** Exercise data follows **

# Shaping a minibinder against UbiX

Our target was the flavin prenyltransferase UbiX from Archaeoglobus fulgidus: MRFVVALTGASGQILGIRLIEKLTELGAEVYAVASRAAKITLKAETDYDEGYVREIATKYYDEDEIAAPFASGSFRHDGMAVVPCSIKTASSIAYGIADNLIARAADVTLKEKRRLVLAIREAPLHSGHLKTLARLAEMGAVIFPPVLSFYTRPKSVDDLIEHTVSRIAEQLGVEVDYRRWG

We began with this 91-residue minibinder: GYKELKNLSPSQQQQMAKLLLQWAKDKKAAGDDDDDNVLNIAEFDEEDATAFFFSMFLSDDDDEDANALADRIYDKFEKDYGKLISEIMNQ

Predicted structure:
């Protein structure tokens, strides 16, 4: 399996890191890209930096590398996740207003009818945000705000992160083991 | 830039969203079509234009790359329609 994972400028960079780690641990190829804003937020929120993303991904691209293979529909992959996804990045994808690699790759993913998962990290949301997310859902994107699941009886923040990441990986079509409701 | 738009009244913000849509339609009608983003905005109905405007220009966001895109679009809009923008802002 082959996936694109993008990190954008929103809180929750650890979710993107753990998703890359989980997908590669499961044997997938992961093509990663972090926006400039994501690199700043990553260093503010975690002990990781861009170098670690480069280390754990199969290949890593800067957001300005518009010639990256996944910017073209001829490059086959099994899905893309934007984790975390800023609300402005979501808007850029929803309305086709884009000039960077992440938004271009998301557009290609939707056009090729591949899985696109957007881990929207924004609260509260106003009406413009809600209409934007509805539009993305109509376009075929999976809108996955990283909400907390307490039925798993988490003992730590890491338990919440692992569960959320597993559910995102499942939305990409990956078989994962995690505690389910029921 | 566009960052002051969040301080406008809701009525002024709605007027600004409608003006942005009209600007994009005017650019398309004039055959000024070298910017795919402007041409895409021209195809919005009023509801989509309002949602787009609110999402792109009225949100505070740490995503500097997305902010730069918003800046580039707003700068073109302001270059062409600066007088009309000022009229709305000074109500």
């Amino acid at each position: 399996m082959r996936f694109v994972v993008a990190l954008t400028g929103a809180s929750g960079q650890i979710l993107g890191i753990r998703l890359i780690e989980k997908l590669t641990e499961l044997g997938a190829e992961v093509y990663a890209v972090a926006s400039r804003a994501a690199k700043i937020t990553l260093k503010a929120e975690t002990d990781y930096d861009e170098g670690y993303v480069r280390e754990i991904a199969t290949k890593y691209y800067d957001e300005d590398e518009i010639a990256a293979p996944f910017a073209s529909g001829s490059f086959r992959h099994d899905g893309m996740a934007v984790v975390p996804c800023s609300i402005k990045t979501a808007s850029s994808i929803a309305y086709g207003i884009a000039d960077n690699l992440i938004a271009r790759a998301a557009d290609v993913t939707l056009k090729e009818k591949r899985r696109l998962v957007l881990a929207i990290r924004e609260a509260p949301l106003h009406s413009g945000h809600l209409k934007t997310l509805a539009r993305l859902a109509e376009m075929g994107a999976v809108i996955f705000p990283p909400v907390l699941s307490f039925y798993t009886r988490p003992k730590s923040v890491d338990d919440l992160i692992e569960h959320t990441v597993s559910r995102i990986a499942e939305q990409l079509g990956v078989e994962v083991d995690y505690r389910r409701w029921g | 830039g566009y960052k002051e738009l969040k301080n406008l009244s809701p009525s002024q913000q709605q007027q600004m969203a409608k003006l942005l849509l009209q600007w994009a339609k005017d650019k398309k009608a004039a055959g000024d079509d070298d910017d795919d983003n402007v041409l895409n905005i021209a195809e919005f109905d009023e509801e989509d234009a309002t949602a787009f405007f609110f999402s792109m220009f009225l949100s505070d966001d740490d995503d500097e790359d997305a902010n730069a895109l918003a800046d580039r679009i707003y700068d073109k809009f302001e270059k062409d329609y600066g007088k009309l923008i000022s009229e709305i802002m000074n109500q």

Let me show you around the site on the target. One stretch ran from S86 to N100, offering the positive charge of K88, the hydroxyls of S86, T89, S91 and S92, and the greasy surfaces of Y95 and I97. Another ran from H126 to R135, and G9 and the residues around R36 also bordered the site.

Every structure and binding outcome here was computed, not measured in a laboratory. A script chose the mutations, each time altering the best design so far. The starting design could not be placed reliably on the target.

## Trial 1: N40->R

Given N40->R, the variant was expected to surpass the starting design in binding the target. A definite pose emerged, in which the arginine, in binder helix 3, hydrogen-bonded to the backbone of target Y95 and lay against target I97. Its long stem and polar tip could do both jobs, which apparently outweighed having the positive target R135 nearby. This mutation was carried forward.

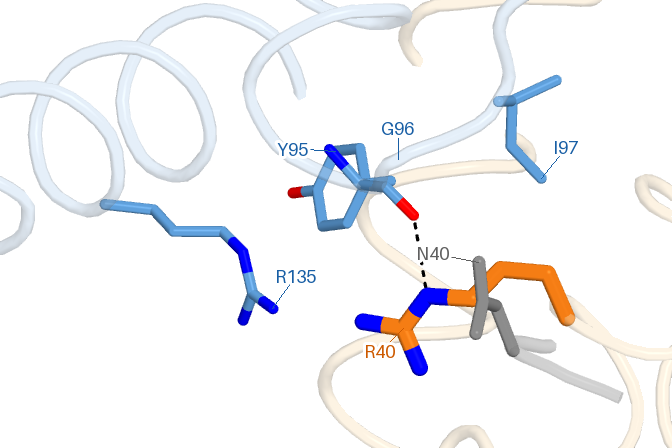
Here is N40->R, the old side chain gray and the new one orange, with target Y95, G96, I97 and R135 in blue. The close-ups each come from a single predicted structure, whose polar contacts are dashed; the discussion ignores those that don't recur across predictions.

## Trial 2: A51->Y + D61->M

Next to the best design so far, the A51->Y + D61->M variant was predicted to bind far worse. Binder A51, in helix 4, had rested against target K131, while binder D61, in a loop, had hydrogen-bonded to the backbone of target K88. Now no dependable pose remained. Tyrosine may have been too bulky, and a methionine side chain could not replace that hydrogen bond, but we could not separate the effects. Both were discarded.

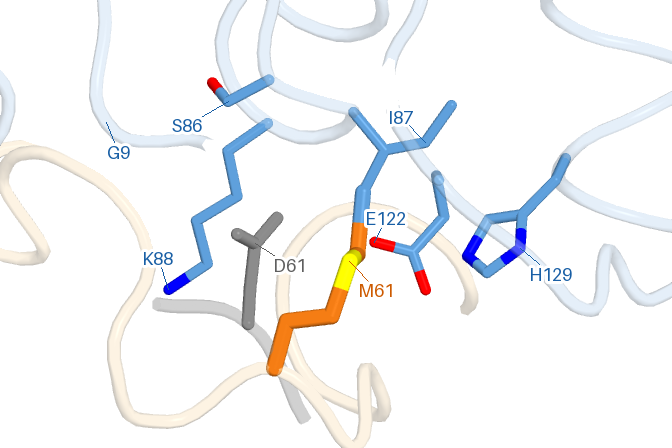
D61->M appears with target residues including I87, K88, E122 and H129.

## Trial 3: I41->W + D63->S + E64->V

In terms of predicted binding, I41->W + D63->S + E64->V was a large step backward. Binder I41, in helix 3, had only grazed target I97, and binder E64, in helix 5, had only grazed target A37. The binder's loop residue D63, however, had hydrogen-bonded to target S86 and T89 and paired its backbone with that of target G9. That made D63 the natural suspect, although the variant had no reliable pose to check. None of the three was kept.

** End of Exercise data **

* [Required work]: From the line holding "Every structure and" to the line holding "## Trial 1: N40->R", inclusive, restate each line above exactly as written.

* [Output]:
Every structure and binding outcome here was computed, not measured in a laboratory. A script chose the mutations, each time altering the best design so far. The starting design could not be placed reliably on the target.

## Trial 1: N40->R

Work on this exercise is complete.